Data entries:

§

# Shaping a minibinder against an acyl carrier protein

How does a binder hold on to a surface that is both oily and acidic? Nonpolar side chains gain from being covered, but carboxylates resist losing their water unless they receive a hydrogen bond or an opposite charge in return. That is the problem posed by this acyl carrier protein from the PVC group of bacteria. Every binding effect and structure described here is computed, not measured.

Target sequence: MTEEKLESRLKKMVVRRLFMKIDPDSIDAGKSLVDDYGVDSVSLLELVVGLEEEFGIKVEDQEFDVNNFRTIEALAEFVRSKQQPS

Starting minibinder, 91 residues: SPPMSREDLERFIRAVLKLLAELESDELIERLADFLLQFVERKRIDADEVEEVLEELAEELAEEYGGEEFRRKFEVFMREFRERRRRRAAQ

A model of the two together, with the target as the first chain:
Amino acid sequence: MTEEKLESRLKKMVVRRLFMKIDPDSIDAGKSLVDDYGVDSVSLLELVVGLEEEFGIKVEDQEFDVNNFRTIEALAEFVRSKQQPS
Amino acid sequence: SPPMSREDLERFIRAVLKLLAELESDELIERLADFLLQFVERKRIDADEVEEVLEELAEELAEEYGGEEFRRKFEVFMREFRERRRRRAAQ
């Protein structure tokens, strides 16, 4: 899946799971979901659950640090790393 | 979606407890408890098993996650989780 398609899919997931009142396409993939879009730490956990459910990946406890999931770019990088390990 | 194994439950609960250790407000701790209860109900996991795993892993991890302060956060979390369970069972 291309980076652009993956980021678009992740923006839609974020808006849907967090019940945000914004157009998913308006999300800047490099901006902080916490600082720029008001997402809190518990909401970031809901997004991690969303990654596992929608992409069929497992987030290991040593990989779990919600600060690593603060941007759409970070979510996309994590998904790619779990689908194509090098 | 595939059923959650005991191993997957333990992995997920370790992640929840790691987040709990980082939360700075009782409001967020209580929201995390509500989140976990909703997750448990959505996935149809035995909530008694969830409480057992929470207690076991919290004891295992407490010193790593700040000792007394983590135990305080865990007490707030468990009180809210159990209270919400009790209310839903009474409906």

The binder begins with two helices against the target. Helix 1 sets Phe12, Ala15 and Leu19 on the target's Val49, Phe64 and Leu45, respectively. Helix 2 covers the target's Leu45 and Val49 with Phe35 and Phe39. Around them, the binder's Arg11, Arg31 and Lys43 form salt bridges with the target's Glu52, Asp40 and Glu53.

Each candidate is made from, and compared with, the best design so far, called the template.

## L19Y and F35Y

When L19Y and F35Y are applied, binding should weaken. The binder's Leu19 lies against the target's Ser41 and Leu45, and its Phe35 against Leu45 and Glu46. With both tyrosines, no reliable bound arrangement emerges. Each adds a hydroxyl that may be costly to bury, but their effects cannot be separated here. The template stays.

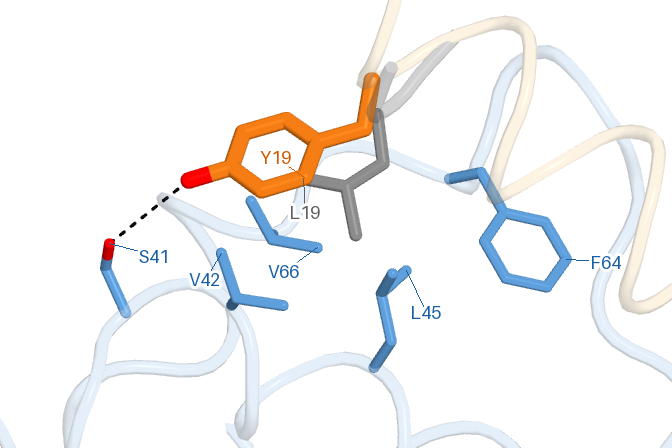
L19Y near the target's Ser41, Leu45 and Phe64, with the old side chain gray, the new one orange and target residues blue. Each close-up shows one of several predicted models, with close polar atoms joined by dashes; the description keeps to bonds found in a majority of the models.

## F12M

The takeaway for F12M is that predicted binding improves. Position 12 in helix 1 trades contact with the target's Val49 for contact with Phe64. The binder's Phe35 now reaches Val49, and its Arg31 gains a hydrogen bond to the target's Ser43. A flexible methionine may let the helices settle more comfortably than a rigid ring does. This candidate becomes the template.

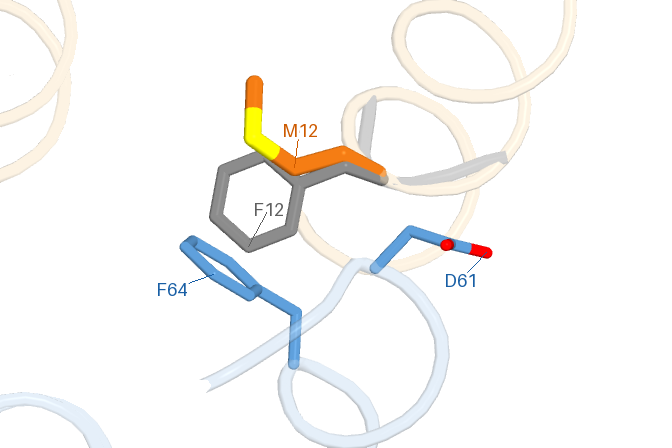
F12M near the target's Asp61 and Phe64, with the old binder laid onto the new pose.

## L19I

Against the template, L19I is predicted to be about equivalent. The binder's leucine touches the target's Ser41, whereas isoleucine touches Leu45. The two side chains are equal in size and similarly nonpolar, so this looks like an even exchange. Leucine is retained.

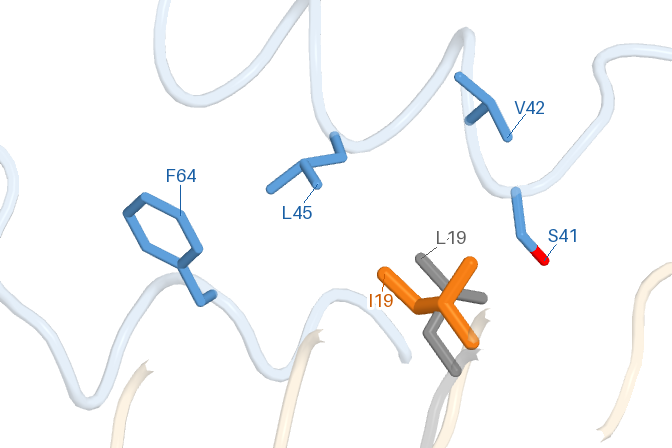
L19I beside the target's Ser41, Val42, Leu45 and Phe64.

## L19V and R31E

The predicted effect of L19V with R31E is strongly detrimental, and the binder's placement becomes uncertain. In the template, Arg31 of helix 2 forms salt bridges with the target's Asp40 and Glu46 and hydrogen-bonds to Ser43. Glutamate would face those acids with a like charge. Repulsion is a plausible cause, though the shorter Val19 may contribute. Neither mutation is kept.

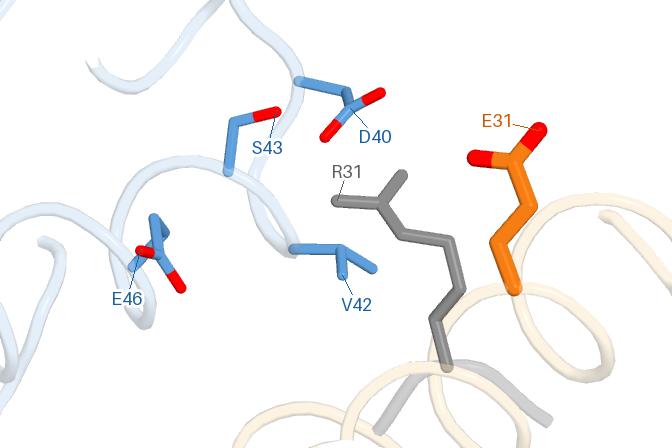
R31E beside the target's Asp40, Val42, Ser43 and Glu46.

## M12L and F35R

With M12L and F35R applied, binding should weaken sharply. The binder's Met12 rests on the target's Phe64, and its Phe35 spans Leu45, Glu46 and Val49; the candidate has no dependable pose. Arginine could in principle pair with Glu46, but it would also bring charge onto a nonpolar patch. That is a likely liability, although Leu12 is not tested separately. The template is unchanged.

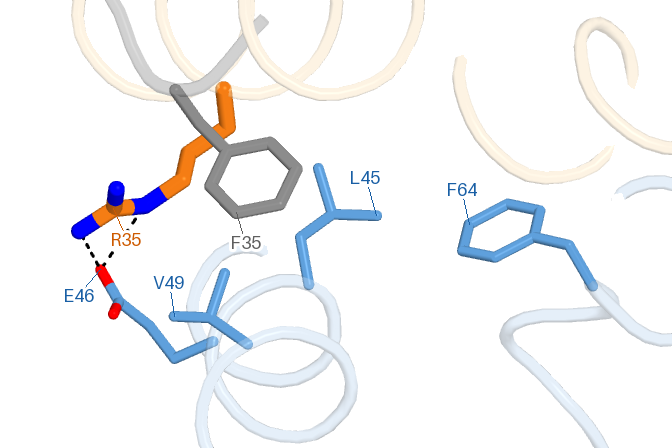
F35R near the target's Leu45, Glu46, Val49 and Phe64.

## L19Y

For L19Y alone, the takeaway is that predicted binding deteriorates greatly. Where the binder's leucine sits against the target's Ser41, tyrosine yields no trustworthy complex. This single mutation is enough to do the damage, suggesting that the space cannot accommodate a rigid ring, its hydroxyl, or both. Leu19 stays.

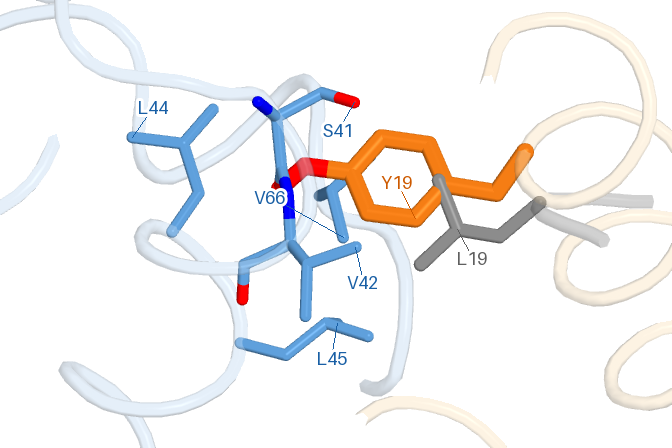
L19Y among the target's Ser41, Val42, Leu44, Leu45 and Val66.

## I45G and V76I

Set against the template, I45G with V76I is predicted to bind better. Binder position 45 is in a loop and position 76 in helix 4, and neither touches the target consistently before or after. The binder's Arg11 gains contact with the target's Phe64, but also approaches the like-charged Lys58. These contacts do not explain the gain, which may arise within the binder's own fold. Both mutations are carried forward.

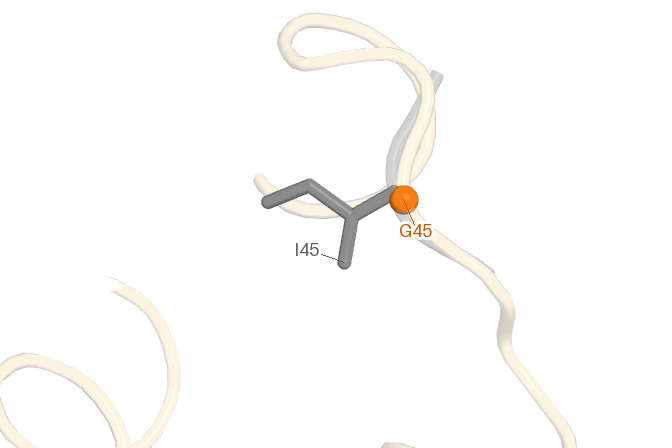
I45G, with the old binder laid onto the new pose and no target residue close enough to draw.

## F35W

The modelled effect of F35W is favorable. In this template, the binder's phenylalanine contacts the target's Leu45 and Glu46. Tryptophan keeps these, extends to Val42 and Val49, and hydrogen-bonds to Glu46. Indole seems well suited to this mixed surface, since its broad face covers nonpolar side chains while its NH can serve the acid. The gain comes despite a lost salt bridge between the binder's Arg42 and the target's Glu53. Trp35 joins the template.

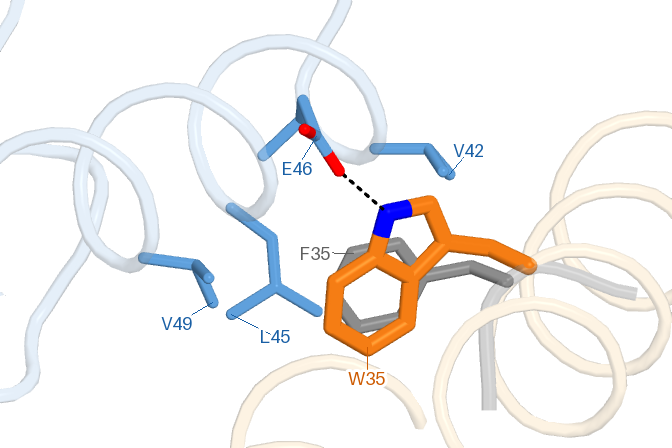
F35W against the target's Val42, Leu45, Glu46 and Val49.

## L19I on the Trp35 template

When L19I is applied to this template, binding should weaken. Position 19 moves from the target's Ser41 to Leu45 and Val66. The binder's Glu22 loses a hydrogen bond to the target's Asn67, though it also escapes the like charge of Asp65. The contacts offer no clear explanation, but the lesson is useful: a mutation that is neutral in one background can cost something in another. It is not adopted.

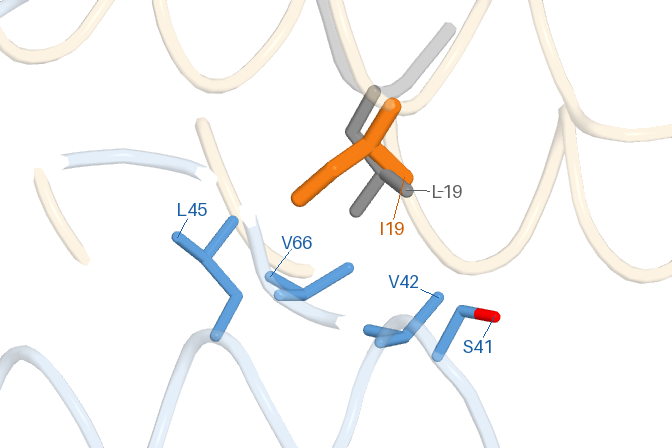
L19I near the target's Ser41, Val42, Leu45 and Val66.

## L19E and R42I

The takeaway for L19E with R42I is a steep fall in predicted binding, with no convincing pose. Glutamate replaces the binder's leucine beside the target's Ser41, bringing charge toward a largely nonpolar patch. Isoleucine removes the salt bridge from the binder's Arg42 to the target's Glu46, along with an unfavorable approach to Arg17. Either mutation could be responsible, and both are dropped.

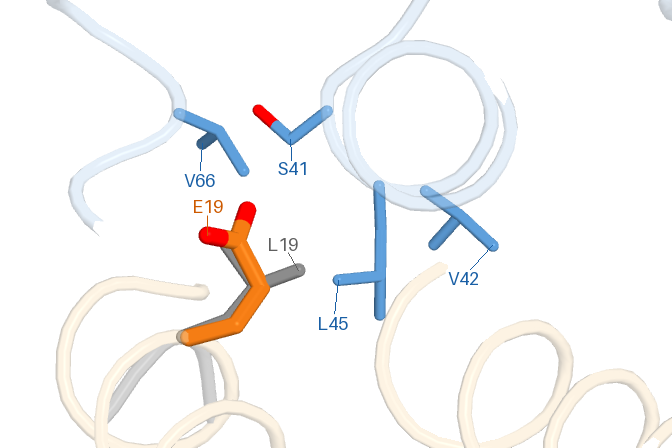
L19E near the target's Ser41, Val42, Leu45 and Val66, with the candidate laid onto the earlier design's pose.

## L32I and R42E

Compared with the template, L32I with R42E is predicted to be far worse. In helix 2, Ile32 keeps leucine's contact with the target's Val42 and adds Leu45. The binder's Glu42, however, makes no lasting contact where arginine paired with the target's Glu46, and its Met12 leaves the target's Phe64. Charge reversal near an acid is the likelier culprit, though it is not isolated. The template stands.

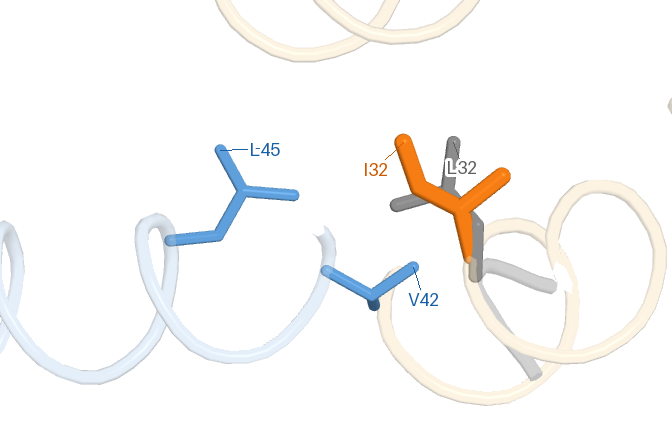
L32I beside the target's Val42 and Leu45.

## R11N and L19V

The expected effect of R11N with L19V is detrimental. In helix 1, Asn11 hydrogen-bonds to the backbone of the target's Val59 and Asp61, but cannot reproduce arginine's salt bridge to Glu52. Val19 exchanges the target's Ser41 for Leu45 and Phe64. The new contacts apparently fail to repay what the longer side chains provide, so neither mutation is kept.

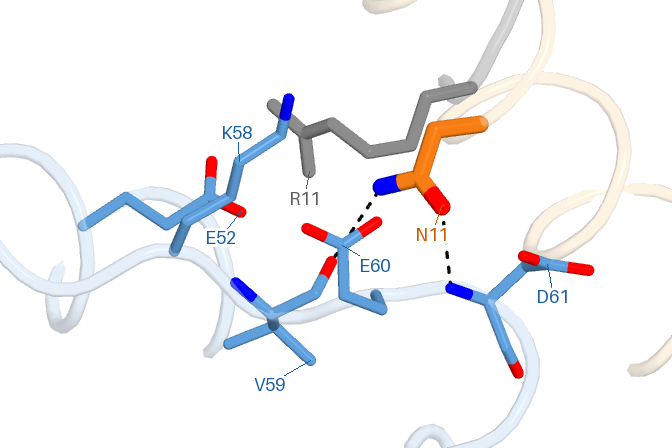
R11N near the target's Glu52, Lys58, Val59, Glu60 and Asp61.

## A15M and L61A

§

What needs to be done: Which lines above contain the word "touches"? Show each of them.

Result for this exercise:
Against the template, L19I is predicted to be about equivalent. The binder's leucine touches the target's Ser41, whereas isoleucine touches Leu45. The two side chains are equal in size and similarly nonpolar, so this looks like an even exchange. Leucine is retained.
Set against the template, I45G with V76I is predicted to bind better. Binder position 45 is in a loop and position 76 in helix 4, and neither touches the target consistently before or after. The binder's Arg11 gains contact with the target's Phe64, but also approaches the like-charged Lys58. These contacts do not explain the gain, which may arise within the binder's own fold. Both mutations are carried forward.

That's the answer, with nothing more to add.